- [Aim of the task]:
If a line in the entries below includes the string "bonds", copy it out.
====== Records provided
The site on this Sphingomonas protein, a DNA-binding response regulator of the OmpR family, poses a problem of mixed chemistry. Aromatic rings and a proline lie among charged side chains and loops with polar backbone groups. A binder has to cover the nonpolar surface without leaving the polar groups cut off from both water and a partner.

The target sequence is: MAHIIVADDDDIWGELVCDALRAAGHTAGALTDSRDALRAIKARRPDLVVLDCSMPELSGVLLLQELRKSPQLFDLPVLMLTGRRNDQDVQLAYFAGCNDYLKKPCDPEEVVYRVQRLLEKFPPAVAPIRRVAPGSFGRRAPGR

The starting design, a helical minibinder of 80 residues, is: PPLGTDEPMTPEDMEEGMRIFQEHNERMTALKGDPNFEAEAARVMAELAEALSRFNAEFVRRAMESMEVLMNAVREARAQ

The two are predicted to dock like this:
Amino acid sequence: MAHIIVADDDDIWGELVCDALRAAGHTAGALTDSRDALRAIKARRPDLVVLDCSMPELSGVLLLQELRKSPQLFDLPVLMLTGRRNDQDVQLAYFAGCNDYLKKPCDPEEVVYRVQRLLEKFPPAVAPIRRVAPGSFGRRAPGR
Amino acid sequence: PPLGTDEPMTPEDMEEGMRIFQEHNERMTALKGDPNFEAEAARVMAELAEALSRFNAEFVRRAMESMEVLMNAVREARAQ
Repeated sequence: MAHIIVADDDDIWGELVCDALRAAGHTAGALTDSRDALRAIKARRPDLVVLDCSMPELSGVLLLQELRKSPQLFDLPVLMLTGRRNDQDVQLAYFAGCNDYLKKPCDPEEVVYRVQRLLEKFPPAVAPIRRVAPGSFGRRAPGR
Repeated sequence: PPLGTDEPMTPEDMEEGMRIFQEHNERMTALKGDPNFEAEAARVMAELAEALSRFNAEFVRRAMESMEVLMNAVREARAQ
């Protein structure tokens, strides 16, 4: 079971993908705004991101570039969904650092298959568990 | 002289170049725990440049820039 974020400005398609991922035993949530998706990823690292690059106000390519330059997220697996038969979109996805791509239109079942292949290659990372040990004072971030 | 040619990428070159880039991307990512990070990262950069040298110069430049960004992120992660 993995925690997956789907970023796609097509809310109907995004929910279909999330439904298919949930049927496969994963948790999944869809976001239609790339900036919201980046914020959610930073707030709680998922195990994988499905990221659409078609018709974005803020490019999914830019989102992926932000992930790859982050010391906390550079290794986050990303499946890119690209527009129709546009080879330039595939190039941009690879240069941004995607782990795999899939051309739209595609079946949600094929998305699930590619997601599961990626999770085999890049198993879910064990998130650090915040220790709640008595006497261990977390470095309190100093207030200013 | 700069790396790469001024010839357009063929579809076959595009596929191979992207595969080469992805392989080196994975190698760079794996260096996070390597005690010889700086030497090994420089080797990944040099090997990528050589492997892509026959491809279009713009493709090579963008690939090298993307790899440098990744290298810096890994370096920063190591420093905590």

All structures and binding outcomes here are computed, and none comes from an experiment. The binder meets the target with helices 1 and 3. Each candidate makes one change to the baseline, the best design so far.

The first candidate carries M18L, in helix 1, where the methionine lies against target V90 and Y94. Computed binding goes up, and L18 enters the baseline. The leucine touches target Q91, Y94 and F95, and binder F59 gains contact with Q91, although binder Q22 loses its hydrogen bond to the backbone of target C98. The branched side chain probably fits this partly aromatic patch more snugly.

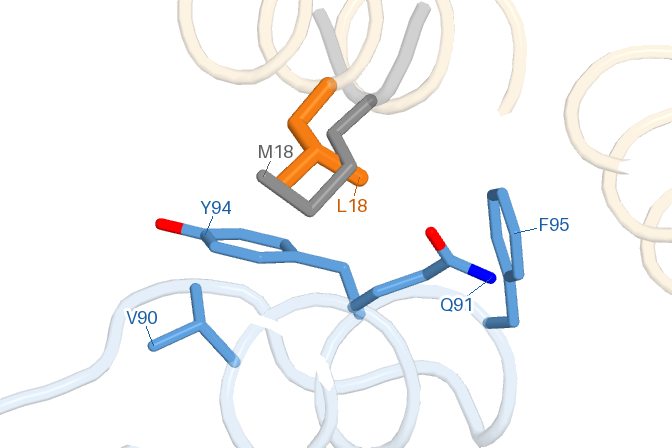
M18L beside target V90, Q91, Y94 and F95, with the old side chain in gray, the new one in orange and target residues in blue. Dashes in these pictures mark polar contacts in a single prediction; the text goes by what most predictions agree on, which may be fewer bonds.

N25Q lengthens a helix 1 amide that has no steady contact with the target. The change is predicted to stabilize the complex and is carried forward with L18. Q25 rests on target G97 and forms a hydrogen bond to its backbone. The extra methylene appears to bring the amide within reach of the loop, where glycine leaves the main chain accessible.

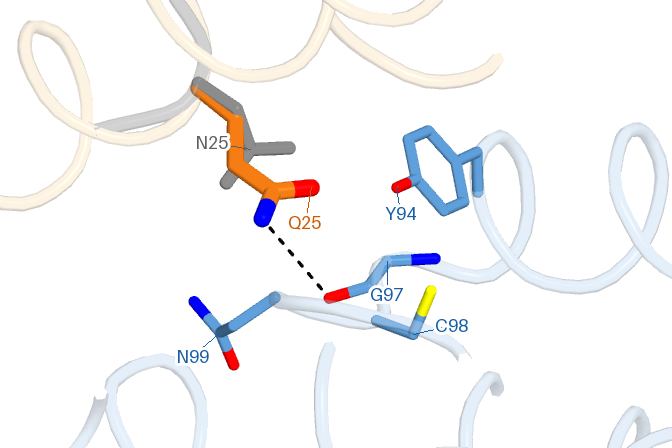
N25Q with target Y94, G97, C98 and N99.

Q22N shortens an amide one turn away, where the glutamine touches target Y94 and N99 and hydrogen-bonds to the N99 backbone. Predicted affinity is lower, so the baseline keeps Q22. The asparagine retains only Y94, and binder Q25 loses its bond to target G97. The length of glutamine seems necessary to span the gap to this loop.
============
- [Expected output]:
M18L beside target V90, Q91, Y94 and F95, with the old side chain in gray, the new one in orange and target residues in blue. Dashes in these pictures mark polar contacts in a single prediction; the text goes by what most predictions agree on, which may be fewer bonds.
Q22N shortens an amide one turn away, where the glutamine touches target Y94 and N99 and hydrogen-bonds to the N99 backbone. Predicted affinity is lower, so the baseline keeps Q22. The asparagine retains only Y94, and binder Q25 loses its bond to target G97. The length of glutamine seems necessary to span the gap to this loop.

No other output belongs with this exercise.